Within the entries below, find the portion that opens with the line containing "Heavy- and light-chain" and closes with the line containing "At the start, H:R50". Retype that portion exactly and only.

....................

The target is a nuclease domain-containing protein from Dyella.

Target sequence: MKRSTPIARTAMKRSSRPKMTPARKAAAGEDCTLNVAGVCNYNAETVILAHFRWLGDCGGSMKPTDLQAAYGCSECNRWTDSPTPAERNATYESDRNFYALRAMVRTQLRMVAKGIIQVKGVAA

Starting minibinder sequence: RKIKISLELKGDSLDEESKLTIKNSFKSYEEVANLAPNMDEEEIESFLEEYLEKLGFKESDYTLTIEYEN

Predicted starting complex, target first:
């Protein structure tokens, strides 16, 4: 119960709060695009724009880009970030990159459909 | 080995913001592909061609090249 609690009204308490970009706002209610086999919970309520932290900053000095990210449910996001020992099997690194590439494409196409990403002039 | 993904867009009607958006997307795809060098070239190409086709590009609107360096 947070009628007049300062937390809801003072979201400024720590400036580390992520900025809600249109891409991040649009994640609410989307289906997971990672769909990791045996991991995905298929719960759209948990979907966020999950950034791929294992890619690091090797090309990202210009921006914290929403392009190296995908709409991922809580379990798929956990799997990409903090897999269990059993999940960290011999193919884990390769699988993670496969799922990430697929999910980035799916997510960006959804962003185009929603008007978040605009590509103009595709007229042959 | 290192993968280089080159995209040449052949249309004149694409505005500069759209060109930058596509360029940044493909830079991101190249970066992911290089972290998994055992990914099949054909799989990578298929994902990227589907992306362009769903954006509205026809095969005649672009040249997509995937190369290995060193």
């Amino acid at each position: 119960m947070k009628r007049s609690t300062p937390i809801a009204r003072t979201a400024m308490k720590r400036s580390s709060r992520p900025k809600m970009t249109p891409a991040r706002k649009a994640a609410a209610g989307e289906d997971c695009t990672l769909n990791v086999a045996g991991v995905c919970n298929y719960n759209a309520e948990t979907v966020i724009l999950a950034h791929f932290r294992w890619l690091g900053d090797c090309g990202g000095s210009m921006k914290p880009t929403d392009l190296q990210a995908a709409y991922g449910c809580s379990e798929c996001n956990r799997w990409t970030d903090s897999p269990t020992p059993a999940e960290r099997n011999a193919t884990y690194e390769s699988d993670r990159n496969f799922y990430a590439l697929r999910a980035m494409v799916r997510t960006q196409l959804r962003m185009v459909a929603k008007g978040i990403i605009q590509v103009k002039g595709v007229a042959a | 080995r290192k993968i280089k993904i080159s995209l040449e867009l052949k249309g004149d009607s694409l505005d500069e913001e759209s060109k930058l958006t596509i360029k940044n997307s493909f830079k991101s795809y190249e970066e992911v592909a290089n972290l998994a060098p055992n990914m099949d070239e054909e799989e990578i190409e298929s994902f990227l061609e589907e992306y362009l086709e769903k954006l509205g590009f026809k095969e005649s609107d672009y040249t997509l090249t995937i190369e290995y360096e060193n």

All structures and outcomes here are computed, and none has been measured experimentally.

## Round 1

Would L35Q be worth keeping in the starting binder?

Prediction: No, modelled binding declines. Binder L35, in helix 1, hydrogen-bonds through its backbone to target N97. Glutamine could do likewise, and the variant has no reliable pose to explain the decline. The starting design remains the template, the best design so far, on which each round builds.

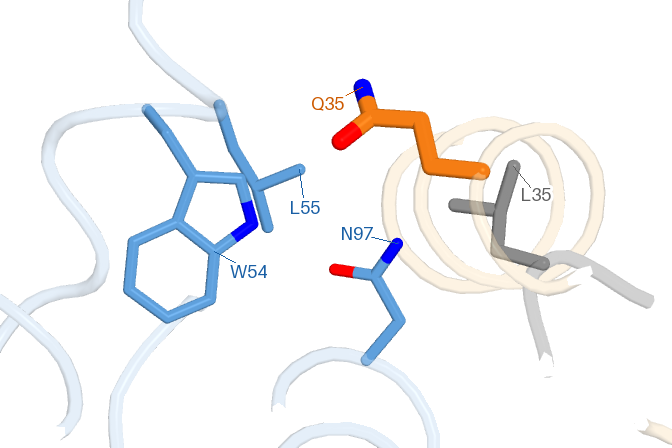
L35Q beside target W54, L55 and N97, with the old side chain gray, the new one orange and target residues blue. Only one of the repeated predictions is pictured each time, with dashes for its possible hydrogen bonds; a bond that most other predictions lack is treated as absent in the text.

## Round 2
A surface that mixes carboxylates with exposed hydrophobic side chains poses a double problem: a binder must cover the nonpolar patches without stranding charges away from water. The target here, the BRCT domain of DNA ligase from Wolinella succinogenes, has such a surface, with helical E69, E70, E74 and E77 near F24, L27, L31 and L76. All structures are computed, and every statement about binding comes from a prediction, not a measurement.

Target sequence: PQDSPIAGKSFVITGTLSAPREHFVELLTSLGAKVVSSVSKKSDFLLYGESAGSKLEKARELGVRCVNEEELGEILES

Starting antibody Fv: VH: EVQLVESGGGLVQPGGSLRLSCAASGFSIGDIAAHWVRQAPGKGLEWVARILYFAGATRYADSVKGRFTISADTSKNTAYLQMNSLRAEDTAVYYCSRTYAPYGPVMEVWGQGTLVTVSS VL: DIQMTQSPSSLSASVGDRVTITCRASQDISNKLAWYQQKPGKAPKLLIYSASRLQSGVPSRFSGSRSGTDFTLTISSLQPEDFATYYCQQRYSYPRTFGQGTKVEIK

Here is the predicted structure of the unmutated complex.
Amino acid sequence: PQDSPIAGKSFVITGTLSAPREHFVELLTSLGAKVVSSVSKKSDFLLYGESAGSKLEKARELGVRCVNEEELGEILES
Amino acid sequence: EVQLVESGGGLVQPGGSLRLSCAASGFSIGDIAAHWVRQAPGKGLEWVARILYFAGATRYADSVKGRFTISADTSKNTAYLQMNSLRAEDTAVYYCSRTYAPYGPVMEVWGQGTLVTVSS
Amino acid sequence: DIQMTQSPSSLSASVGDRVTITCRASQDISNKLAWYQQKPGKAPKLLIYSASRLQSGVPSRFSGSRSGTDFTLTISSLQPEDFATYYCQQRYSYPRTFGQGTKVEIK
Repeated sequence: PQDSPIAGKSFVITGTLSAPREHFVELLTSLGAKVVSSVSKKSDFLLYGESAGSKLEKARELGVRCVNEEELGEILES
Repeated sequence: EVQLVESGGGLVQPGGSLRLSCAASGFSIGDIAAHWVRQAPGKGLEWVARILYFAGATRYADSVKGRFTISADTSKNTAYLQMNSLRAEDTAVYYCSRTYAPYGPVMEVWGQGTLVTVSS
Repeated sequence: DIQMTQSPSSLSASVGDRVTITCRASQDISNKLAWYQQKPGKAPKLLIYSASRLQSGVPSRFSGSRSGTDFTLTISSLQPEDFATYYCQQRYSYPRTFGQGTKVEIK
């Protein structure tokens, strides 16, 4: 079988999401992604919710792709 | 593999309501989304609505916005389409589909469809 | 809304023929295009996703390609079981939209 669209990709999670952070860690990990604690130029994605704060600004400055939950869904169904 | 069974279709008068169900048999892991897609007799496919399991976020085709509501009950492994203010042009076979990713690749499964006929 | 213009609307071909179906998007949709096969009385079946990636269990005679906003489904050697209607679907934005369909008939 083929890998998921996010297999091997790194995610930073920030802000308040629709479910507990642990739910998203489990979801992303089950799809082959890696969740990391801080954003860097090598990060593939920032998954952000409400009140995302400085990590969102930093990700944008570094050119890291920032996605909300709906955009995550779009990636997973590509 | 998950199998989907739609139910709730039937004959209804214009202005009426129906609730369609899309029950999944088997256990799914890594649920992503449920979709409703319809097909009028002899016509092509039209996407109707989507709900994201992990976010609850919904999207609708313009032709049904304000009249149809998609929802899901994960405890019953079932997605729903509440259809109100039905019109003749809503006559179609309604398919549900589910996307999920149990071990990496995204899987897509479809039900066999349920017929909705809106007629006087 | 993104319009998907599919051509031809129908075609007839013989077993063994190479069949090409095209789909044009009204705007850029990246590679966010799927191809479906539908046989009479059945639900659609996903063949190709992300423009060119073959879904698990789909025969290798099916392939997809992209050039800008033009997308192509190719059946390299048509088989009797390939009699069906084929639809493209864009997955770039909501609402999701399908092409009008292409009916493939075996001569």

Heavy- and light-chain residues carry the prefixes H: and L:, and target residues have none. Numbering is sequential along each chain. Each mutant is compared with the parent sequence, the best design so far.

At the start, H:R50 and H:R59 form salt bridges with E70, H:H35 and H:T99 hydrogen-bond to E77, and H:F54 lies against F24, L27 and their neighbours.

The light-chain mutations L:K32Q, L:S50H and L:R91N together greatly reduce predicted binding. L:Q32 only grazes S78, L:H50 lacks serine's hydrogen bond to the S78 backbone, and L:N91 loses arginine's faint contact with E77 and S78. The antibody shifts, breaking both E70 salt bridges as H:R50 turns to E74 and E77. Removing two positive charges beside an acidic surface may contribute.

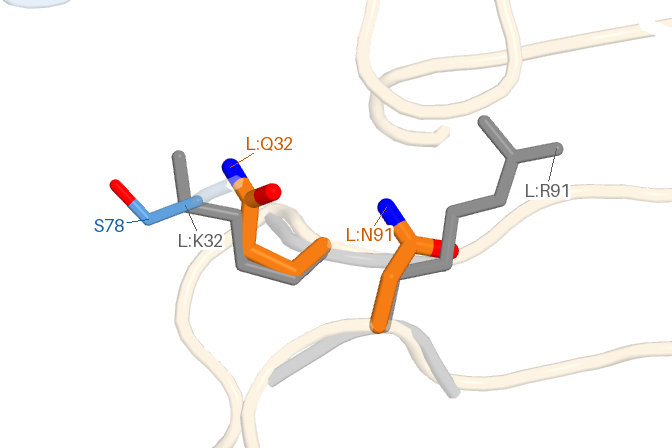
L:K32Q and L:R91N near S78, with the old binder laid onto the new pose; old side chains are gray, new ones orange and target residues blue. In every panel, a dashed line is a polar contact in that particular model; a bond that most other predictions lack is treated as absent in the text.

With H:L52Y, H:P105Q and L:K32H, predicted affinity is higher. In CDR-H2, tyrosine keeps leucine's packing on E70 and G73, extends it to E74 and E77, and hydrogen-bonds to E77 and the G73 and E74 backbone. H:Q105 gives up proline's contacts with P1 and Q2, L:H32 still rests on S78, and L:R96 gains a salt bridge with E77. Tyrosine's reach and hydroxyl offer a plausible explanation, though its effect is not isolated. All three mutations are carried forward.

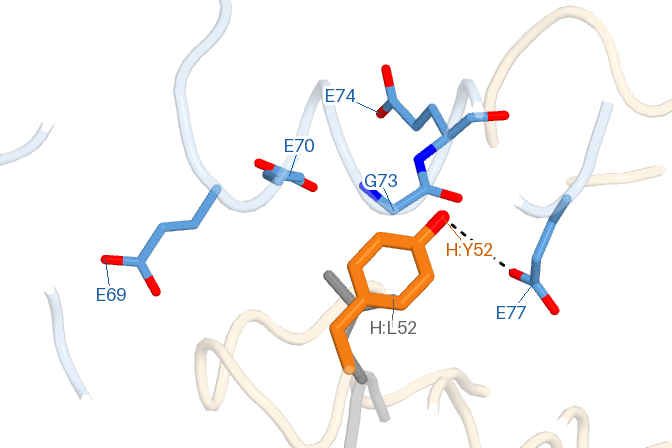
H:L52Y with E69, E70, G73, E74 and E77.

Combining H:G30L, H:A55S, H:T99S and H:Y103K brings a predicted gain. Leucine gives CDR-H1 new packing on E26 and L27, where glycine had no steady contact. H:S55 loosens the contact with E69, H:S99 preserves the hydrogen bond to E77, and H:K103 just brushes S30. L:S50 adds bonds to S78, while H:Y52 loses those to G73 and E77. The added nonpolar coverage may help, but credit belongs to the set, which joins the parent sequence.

....................

### [SOLUTION]
Heavy- and light-chain residues carry the prefixes H: and L:, and target residues have none. Numbering is sequential along each chain. Each mutant is compared with the parent sequence, the best design so far.

At the start, H:R50 and H:R59 form salt bridges with E70, H:H35 and H:T99 hydrogen-bond to E77, and H:F54 lies against F24, L27 and their neighbours.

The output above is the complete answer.